Validate with schemas before business logic
Schema validation is the line that stops “weird but parseable” input from becoming “weird and exploitable” behavior.
Common approaches:
- JSON Schema
- Zod/Yup in JavaScript
- Pydantic/marshmallow in Python
A rule I like: no handler touches application logic until validation passes. Not “validate later.” Not “sanitize a field or two.” Validate first.
Construct objects explicitly
Even after parsing and validation, treat object creation as a deliberate step:
- Parse into a plain data structure.
- Validate shape and constraints.
- Construct domain objects explicitly.
That explicit construction is where you control behavior. Attackers hate that.
“Everyone is a coder now” — and security has to keep up
AI-assisted coding is speeding up software delivery across every department. That’s not a threat by itself; it’s just reality in December 2025.
The risk is that LLMs happily output whatever pattern looks common, including unsafe serialization examples that appear all over old tutorials and repositories. If someone asks for “the fastest way to store and reload objects,” they can get an insecure answer unless they ask the question with security context.
Here’s what works in practice:
- Treat AI-generated code like untrusted input until reviewed
- Make “secure alternative” prompts the default in engineering workflows
- Train reviewers to look specifically for trust boundaries, parsing, and deserialization
- Use automated checks (SAST, dependency scanning, and targeted lint rules) as a backstop
The most valuable engineers won’t be the ones who type fastest. They’ll be the ones who can use AI for scale and reliably catch the risky parts the model glosses over.
What to do next (if you want fewer 2 a.m. patch drills)
Serialization RCEs aren’t going away on their own.

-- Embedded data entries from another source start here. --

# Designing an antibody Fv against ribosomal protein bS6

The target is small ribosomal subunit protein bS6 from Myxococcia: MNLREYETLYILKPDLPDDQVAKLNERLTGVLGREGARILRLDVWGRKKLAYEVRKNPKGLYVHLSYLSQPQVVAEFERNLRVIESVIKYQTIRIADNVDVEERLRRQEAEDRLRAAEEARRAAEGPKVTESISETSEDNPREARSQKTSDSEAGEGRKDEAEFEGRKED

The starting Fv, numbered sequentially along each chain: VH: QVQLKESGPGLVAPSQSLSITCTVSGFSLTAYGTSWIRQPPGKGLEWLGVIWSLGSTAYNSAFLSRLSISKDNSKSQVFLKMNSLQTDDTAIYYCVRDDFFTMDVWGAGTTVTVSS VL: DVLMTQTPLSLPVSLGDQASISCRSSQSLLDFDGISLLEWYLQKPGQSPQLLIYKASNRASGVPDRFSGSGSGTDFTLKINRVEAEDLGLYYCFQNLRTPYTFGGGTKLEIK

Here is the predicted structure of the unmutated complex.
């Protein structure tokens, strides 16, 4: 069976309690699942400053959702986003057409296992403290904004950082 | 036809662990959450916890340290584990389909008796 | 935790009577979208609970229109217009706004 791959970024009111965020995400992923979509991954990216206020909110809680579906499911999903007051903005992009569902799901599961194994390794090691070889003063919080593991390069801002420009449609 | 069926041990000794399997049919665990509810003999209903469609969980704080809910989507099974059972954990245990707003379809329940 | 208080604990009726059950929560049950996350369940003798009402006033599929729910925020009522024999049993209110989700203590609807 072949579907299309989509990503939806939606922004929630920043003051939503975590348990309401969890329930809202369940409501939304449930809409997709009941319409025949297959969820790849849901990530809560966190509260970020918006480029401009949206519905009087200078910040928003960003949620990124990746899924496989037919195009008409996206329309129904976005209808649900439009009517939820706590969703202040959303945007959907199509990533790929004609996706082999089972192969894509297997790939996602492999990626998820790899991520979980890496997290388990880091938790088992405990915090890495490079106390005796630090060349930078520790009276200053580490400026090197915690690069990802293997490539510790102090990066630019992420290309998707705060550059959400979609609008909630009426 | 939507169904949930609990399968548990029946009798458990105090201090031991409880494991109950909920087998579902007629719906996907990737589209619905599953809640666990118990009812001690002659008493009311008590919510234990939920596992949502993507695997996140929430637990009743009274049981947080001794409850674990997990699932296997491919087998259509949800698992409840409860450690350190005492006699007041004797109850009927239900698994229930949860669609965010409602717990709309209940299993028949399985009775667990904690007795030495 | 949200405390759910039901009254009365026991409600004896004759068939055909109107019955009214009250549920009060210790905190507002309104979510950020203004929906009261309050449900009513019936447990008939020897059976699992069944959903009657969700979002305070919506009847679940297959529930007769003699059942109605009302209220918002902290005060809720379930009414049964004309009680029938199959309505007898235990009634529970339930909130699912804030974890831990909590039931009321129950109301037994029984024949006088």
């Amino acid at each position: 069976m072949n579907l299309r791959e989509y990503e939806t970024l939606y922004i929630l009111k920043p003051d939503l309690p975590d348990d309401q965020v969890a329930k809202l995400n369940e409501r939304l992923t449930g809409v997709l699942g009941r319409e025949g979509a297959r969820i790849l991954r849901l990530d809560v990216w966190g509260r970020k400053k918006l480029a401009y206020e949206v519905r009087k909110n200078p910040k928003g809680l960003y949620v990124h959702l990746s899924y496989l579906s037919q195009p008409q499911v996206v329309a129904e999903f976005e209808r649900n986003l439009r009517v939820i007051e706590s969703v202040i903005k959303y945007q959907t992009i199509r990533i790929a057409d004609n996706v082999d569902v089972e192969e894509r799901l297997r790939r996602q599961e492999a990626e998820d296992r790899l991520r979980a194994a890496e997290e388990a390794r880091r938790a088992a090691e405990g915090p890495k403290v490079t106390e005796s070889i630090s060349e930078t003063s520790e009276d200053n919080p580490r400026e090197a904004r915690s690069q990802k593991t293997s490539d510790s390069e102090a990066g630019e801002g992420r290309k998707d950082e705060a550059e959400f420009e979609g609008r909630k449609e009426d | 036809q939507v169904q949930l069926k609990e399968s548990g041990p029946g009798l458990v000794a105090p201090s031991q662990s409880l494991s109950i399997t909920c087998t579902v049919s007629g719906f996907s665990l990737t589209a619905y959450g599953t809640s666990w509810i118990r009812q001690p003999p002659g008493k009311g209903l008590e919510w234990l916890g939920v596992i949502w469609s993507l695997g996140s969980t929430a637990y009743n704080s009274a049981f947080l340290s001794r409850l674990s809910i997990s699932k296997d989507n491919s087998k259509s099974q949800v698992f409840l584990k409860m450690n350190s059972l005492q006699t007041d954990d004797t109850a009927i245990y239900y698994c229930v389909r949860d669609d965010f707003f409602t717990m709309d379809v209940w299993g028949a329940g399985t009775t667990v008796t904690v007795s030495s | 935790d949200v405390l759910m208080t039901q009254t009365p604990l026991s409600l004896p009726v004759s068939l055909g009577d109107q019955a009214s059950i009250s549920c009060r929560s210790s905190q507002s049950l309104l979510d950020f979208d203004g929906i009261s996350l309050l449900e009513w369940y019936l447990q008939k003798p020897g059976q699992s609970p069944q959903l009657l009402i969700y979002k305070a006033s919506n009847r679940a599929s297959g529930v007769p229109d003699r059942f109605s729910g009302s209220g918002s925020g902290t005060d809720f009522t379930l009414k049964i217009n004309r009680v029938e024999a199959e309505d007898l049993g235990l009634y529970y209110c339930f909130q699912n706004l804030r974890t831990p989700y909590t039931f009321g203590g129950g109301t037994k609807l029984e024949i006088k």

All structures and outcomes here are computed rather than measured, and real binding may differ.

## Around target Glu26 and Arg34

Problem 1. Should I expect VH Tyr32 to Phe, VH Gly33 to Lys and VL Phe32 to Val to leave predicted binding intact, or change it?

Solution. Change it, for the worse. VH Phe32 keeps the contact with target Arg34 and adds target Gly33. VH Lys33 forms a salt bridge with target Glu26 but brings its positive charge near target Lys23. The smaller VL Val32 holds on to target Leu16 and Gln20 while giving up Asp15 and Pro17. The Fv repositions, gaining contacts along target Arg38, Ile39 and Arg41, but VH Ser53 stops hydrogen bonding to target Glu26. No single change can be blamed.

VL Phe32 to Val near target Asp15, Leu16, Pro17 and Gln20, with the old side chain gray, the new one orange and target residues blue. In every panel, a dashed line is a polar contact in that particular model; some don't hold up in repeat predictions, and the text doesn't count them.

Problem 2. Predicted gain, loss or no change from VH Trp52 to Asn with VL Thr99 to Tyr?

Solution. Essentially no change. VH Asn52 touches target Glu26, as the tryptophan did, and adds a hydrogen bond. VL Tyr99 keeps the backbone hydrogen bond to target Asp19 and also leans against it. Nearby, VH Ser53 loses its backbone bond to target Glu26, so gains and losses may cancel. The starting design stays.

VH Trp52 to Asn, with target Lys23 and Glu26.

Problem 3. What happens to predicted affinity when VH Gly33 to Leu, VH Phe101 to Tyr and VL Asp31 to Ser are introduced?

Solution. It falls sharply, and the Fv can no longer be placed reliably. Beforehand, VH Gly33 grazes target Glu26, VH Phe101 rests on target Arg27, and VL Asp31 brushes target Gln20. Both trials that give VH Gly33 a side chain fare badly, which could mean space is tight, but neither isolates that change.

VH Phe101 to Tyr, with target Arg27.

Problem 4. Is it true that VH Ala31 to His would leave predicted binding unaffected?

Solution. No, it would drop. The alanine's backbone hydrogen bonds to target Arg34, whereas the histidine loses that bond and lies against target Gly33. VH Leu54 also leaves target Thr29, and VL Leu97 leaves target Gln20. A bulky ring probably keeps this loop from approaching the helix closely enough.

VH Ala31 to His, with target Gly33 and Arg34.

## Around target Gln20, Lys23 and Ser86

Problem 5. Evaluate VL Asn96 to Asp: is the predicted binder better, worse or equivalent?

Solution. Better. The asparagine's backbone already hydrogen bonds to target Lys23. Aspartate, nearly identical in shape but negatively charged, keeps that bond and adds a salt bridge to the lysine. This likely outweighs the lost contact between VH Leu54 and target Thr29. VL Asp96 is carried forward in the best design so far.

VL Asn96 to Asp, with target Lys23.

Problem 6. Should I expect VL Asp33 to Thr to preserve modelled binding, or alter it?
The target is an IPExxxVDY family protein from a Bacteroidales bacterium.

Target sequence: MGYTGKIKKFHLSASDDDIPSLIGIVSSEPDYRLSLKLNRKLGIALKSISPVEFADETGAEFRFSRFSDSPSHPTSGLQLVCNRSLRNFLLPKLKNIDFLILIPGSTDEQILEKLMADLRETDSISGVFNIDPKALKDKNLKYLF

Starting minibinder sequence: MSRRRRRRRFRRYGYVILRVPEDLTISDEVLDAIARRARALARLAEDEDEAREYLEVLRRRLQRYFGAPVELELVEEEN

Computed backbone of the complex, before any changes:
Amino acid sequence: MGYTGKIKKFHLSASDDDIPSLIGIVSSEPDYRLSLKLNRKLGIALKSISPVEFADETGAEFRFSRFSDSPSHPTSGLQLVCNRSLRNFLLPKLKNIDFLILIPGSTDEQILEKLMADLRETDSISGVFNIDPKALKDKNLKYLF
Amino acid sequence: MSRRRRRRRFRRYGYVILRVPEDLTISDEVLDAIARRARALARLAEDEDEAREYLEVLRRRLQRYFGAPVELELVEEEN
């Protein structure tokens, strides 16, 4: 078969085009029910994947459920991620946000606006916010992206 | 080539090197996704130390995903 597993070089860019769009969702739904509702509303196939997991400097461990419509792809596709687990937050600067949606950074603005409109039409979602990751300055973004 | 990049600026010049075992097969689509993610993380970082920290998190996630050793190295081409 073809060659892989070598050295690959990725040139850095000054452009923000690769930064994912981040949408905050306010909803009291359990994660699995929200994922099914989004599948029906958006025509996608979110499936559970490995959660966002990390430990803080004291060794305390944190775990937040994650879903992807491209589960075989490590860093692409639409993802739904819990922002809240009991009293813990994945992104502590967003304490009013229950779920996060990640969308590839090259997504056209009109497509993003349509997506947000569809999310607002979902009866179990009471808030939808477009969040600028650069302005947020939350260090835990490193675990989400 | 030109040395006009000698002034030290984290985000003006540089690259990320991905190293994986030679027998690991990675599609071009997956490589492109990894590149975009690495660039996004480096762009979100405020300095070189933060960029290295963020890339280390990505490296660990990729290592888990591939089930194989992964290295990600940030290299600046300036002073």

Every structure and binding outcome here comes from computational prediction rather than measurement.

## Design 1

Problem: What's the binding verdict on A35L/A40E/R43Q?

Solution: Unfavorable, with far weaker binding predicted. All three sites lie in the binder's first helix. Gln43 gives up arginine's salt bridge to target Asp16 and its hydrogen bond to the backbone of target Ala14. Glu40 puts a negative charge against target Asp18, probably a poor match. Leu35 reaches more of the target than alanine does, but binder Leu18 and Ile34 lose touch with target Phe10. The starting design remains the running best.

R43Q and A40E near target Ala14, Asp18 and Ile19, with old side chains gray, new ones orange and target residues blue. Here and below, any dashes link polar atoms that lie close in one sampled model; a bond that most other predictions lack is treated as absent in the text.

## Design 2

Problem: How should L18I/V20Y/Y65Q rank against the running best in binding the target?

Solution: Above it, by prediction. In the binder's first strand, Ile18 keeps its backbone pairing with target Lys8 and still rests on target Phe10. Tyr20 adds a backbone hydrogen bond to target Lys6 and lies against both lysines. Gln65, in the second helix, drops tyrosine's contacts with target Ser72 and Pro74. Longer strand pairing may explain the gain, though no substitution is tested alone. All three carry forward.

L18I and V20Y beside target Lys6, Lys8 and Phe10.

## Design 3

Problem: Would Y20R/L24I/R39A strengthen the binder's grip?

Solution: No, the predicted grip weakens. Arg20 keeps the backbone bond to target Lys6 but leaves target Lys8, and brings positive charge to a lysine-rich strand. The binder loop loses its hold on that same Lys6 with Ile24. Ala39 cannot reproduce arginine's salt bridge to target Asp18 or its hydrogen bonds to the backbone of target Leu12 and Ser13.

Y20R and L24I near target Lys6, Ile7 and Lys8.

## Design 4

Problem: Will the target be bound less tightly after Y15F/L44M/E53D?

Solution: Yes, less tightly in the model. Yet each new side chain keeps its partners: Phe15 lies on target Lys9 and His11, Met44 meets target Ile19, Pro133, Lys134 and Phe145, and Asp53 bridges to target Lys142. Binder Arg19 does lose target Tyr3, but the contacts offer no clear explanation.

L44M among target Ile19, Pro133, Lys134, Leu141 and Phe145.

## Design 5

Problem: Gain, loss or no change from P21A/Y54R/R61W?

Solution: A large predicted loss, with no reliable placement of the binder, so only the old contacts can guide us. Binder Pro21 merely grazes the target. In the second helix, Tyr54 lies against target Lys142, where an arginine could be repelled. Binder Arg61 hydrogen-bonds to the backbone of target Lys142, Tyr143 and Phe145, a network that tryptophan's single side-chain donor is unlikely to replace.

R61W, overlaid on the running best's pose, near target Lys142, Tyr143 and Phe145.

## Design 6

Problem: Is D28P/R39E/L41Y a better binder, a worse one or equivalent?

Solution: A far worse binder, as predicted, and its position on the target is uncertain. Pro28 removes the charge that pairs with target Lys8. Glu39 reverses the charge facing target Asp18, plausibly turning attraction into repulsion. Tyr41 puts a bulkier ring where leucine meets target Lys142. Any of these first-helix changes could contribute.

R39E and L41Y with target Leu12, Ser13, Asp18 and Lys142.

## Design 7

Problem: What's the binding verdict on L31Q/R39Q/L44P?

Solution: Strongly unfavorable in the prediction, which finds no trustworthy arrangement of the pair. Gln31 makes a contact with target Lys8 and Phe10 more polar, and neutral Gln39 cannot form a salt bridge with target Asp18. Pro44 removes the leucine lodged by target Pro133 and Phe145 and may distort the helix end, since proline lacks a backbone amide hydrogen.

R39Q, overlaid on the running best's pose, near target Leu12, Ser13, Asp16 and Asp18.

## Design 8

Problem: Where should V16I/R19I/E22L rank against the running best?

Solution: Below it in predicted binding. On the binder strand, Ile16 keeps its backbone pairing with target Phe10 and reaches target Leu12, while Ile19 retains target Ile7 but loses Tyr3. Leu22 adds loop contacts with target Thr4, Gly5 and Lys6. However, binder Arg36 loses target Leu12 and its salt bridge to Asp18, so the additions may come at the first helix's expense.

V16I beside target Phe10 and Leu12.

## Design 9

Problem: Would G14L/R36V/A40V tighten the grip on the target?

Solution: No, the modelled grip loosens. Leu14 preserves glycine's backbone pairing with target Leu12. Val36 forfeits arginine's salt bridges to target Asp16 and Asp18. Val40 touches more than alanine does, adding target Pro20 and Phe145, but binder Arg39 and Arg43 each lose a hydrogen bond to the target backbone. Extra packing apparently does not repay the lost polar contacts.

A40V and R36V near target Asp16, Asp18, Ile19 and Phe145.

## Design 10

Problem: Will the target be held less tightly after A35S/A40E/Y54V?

The bug survives because it hides inside convenience.
If you own security for a Next.js/React-heavy environment, take three steps this week:
- Inventory where App Router, Server Actions, and RSC-related packages exist (prod and non-prod).
- Instrument and alert on Server Action traffic patterns, especially
Next-Actionheader usage and abnormal POST shapes. - Add AI-assisted guardrails: schema validation templates, CI checks for deserialization anti-patterns, and PR review prompts that force trust-boundary analysis.
AI in cybersecurity is at its best when it shortens the gap between “we shipped it” and “we realized it was dangerous.” The question worth asking your team now is simple: what security decisions are still trapped in human memory instead of encoded into your tooling?